Dans une des nombreuses histoires de Rudyard Kipling (1865-1936) apparaît une jeune montagnarde pahari. Convertie comme bébé au christianisme, elle vit sur les flancs de l’Himalaya chez des missionnaires britanniques. Elle s’appelle Lispeth, une déformation locale d’Elizabeth: elle aime la lecture, suit les cours de l’école du dimanche, parle l’anglais et fait des randonnées. Un jour, âgée de 17 ans, elle tombe amoureuse d’un Anglais qu’elle a trouvé sérieusement blessé par une chute. Quand il sera guéri on se mariera, déclare-t-elle au grand scandale de la femme du missionnaire et celle-ci, accompagnée du pasteur, lui fait la leçon sur la malséance de son comportement.

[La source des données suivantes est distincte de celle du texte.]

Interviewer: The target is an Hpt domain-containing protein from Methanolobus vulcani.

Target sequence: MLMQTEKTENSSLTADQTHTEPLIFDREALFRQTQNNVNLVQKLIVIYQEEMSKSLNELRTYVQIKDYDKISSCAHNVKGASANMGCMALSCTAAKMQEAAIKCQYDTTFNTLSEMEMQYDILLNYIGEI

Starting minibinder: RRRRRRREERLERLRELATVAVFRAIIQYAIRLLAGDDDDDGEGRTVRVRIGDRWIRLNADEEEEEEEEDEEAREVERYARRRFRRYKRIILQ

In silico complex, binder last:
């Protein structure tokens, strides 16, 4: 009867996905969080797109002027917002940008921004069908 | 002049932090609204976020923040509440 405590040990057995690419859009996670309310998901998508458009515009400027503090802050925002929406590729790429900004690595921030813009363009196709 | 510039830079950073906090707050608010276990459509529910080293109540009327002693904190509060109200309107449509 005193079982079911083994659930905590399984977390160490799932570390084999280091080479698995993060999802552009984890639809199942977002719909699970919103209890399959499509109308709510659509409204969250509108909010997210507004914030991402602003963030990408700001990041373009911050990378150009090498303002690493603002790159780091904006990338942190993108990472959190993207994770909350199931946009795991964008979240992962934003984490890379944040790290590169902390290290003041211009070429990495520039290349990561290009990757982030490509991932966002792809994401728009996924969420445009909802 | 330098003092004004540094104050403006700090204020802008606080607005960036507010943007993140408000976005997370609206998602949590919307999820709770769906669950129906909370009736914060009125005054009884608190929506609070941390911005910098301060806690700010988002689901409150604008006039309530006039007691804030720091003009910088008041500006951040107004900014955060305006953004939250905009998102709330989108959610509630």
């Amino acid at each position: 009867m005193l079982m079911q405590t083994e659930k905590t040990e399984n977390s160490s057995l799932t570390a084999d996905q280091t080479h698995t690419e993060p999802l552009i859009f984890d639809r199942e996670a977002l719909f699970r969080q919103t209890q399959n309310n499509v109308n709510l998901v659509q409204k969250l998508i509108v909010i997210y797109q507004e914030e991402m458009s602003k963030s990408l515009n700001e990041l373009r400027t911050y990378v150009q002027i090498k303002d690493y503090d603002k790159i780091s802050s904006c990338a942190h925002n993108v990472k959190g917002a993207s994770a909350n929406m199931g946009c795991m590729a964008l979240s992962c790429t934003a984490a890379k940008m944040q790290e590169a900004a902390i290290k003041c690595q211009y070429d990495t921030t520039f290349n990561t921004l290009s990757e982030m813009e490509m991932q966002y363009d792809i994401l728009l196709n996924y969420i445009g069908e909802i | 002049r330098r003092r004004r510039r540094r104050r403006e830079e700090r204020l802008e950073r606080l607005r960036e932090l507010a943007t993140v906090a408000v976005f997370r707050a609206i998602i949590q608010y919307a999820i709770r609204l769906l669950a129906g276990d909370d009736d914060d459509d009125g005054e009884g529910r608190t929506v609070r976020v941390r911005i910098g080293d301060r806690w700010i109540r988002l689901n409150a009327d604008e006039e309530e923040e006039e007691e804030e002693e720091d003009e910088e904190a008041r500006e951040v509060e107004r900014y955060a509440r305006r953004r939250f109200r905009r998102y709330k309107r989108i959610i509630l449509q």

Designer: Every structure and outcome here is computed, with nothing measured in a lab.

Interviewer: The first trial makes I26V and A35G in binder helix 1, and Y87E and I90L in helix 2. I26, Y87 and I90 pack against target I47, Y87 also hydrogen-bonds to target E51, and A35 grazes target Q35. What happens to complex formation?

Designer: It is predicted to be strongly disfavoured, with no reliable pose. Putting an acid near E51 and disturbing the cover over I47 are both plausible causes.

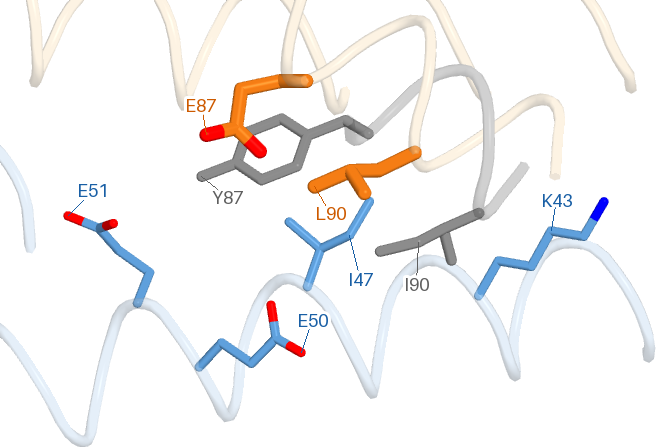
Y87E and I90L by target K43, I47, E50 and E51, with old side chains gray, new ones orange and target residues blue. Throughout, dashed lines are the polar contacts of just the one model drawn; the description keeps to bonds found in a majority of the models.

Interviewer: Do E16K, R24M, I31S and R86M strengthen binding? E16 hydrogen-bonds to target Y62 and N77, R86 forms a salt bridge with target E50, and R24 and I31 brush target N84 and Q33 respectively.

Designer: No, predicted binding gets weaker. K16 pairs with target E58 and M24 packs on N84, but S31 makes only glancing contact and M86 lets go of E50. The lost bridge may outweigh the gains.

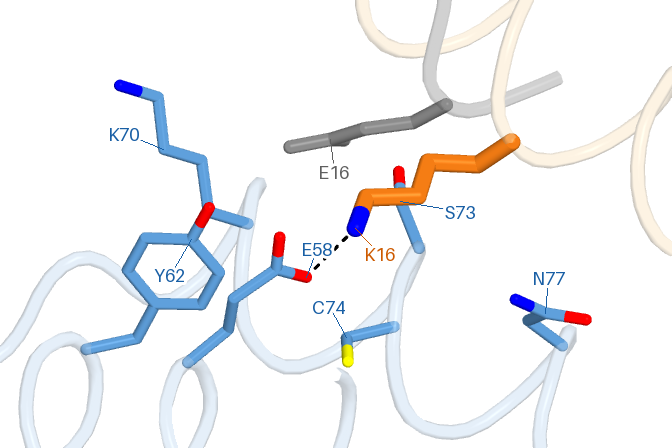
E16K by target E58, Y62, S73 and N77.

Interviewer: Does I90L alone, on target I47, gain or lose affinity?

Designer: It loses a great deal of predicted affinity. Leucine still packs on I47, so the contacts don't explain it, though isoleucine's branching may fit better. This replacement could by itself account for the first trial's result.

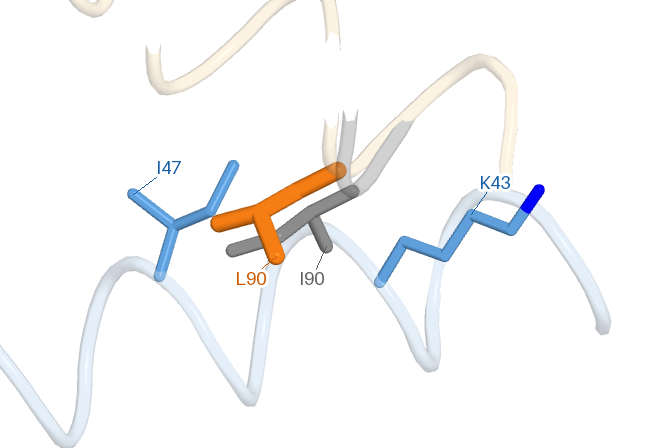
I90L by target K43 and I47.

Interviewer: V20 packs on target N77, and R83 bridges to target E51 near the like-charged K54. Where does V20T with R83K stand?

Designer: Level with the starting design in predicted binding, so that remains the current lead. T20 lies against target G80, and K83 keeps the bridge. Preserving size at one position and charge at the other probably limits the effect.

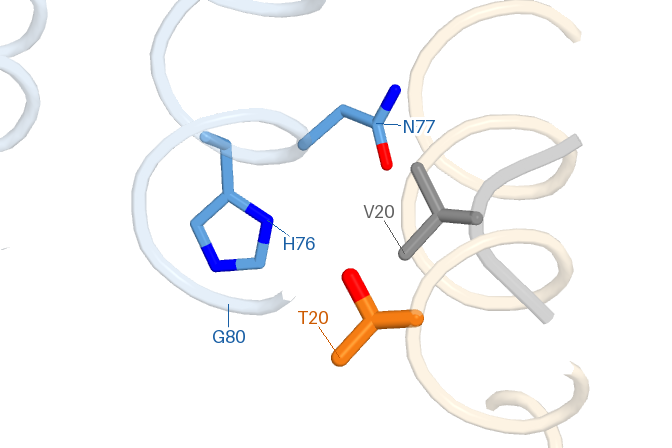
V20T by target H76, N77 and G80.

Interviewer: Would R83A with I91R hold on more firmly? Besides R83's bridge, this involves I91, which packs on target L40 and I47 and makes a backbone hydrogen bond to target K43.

Kipling ne nous explique pas en quoi consiste cette malséance, mais je crois que tout lecteur britannique de sont temps le pige tout de suite : les convenances petite-bourgeoises et, cela va de soi, la barrière des races. « Il faut une grande dose de chrétienté pour ne pas tomber amoureux à première vue » pense la femme du pasteur, suivi de « elle s’adonne à une folie barbare et des plus indélicates » Toute l’étroitesse et la mesquinerie d’une certaine culture européenne est déployée dans ces petits commentaires.
Mais le plus intéressant dans cette histoire c’est la remarque de la femme du pasteur quand elle explique à l’Anglais rétabli que Lispeth est « une enfant et, j’en ai peur, au fond de son cœur une païenne ». Ce qui n’empêche pas l’Anglais de faire les doux yeux, de promettre de revenir pour la marier (en suivant le conseil de la femme « de promettre pour la tenir calme »), et puis de disparaître définitivement. Lispeth attend en vain et quand on lui avoue la vérité, elle en conclut que la religion chrétienne est menteuse et elle quitte les pasteurs pour retourner à son peuple, même à côté d’un mari qui la bat. « Il n’y a pas de loi qui peut expliquer les caprices des païens, conclut la femme du pasteur, et je crois que Lispeth a toujours été une mécréante. »
Il faut conclure des remarques de la femme du pasteur que la religion ne reçoit pas son contenu de ses croyances, de ses dogmes, etc., mais de la façon dont une certaine couche ou classe sociale l’interprète. Un vrai chrétien fait sa demande de mariage comme notre milieu l’exige. Une telle attitude « culturaliste » de la religion ne peut que susciter de l’hypocrisie, et aucune religion échappe à une attitude culturelle typique de la classe sociale par laquelle elle est interprétée. Ce qui me rappelle une phrase (je crois de Maxime Rodinson) qui dit que le Coran dit ce que les musulmans disent ce qu’il dit. C’est évidemment aussi le cas de la Bible et d’autres textes sacrés.